It is worth noting that in our measurements the hydrophone was always aligned with the normal axis (x in Fig. 3). Thus, the lower peak pressure output at θs = 45° (compared to that of θs = 0°) could partly be due to the directivity response of the hydrophone. For example, HGL0085 can only receive ~ 80% and ~ 70% of the generated US pressure at 45° and 60° angles, respectively. The slight tilt of the measured beams at θs = 0° in Figs. 14 and 15 is due to the slight angular misalignment of the array with the hydrophone, which cannot be perfectly aligned in our current setup. Comparing Figs. 14 and 15, one can observe that with a fixed N and D, the shorter is the focal distance F, the smaller is the beam width (i.e., higher spatial resolution) and the higher is the peak pressure output.

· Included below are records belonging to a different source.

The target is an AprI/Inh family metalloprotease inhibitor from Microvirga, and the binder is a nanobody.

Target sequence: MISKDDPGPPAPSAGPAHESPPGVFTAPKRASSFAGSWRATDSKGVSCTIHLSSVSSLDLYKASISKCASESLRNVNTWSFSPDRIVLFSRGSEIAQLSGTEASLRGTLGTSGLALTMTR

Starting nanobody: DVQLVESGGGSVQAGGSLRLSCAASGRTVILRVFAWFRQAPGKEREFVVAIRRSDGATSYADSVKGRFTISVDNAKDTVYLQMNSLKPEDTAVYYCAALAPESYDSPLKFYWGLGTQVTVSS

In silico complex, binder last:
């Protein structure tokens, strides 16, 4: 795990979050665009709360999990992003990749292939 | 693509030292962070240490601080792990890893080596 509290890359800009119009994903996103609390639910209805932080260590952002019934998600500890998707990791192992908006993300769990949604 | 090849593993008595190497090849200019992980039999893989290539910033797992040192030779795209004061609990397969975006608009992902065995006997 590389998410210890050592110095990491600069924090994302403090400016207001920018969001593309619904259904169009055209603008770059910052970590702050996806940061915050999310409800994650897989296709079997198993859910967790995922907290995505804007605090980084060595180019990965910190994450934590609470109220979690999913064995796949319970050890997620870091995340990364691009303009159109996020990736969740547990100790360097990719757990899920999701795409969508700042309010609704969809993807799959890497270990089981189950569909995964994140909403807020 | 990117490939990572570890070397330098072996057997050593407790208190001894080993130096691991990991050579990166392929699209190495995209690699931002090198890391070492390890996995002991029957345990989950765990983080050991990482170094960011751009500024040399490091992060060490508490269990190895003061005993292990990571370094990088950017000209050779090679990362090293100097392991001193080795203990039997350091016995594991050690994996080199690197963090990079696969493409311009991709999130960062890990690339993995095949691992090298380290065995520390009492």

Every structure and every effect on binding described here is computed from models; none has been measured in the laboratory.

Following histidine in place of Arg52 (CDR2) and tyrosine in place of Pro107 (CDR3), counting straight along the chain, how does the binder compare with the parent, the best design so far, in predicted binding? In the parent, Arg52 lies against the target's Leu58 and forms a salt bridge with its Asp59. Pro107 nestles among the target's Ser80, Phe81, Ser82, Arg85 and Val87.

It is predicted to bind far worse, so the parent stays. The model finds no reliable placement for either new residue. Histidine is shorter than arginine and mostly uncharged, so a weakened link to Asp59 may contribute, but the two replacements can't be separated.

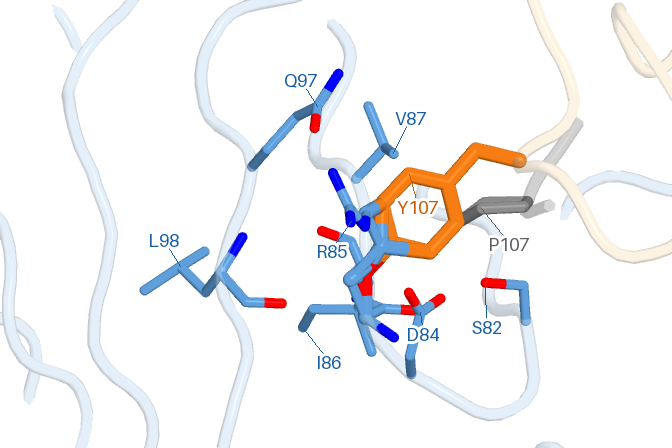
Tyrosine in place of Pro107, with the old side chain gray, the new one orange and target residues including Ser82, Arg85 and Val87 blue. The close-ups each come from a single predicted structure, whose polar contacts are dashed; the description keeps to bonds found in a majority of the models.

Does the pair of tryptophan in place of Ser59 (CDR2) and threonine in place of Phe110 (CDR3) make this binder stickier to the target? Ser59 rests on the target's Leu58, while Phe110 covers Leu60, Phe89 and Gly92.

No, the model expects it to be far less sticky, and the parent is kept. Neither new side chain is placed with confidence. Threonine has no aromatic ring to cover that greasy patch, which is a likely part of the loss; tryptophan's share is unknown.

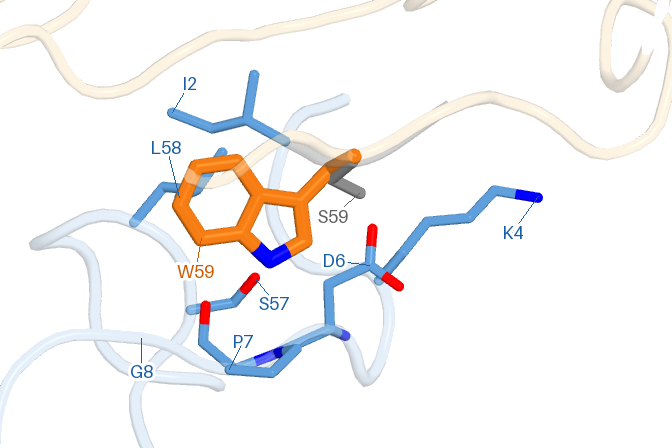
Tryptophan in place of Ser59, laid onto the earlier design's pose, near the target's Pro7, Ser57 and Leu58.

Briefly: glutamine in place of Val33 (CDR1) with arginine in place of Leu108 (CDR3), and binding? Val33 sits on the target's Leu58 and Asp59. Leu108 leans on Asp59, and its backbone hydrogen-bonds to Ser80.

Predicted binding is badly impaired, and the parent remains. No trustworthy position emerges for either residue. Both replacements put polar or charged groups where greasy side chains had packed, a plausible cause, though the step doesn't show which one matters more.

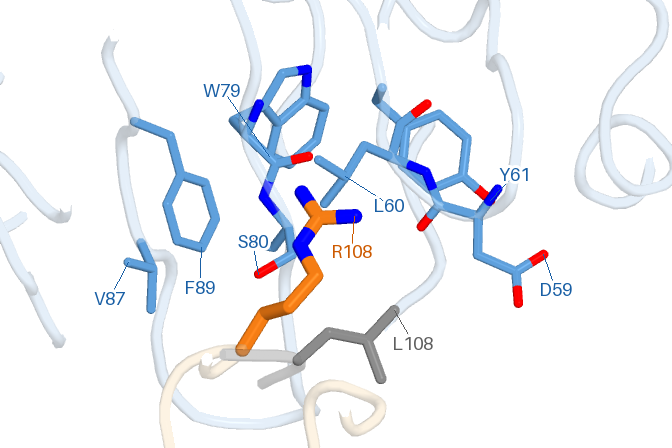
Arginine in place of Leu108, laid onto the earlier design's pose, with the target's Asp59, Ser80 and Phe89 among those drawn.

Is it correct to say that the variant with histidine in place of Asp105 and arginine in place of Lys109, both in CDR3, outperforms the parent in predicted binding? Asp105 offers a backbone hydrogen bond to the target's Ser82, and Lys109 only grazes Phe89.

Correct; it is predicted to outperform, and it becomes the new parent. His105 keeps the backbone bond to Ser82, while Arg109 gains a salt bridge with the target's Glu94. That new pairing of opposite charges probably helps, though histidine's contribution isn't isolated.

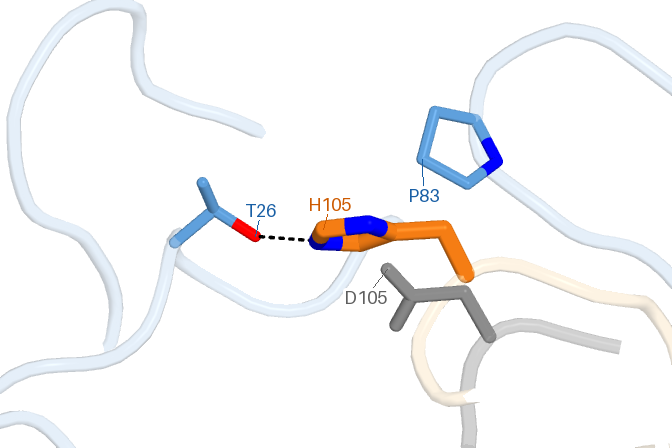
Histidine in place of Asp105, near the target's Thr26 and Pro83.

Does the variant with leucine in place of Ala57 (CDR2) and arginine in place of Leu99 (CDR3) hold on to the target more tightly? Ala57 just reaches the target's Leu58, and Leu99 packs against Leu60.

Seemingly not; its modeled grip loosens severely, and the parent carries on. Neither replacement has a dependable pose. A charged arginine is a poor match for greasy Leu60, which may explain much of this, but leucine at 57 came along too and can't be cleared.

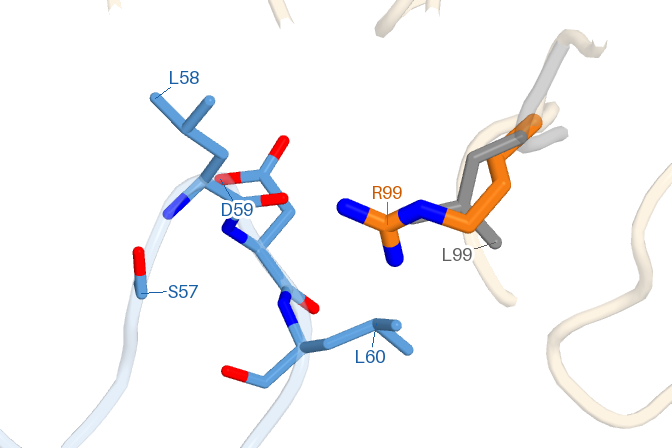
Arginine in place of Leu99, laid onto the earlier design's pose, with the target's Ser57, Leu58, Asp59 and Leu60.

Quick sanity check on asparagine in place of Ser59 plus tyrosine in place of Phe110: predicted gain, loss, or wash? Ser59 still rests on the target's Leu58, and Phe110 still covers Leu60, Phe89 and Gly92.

To further quantify the US pressure output and spatial resolution in beam steering and focusing, the US pressure output was measured along the axial and lateral distances (x and y in Fig. 3), while steering and focusing the beam at different F of 6 mm to 18 mm and θs of 0° to 60°. Fig. 16a shows the measured pressure outputs along the axial distance (y = z = 0), while focusing the beam at different F (θs = 0°) using their corresponding delay patterns. While the spatial peak pressure was found at the expected F of 6–12 mm, it occurred at slightly shorter distances for F = 16 mm and 18 mm even with optimal delays. As F increased, the location of the peak pressure output moved to a larger axial distance, the peak pressure output decreased, and the axial beam width increased.
Fig. 16.

Measured US pressure output in beam steering and focusing at different F and θs. (a) Pressure vs. axial distance at different F, (b) pressure vs. lateral distance at different F, (c) pressure vs. axial distance at different θs, and (d) pressure vs. lateral distance at different θs.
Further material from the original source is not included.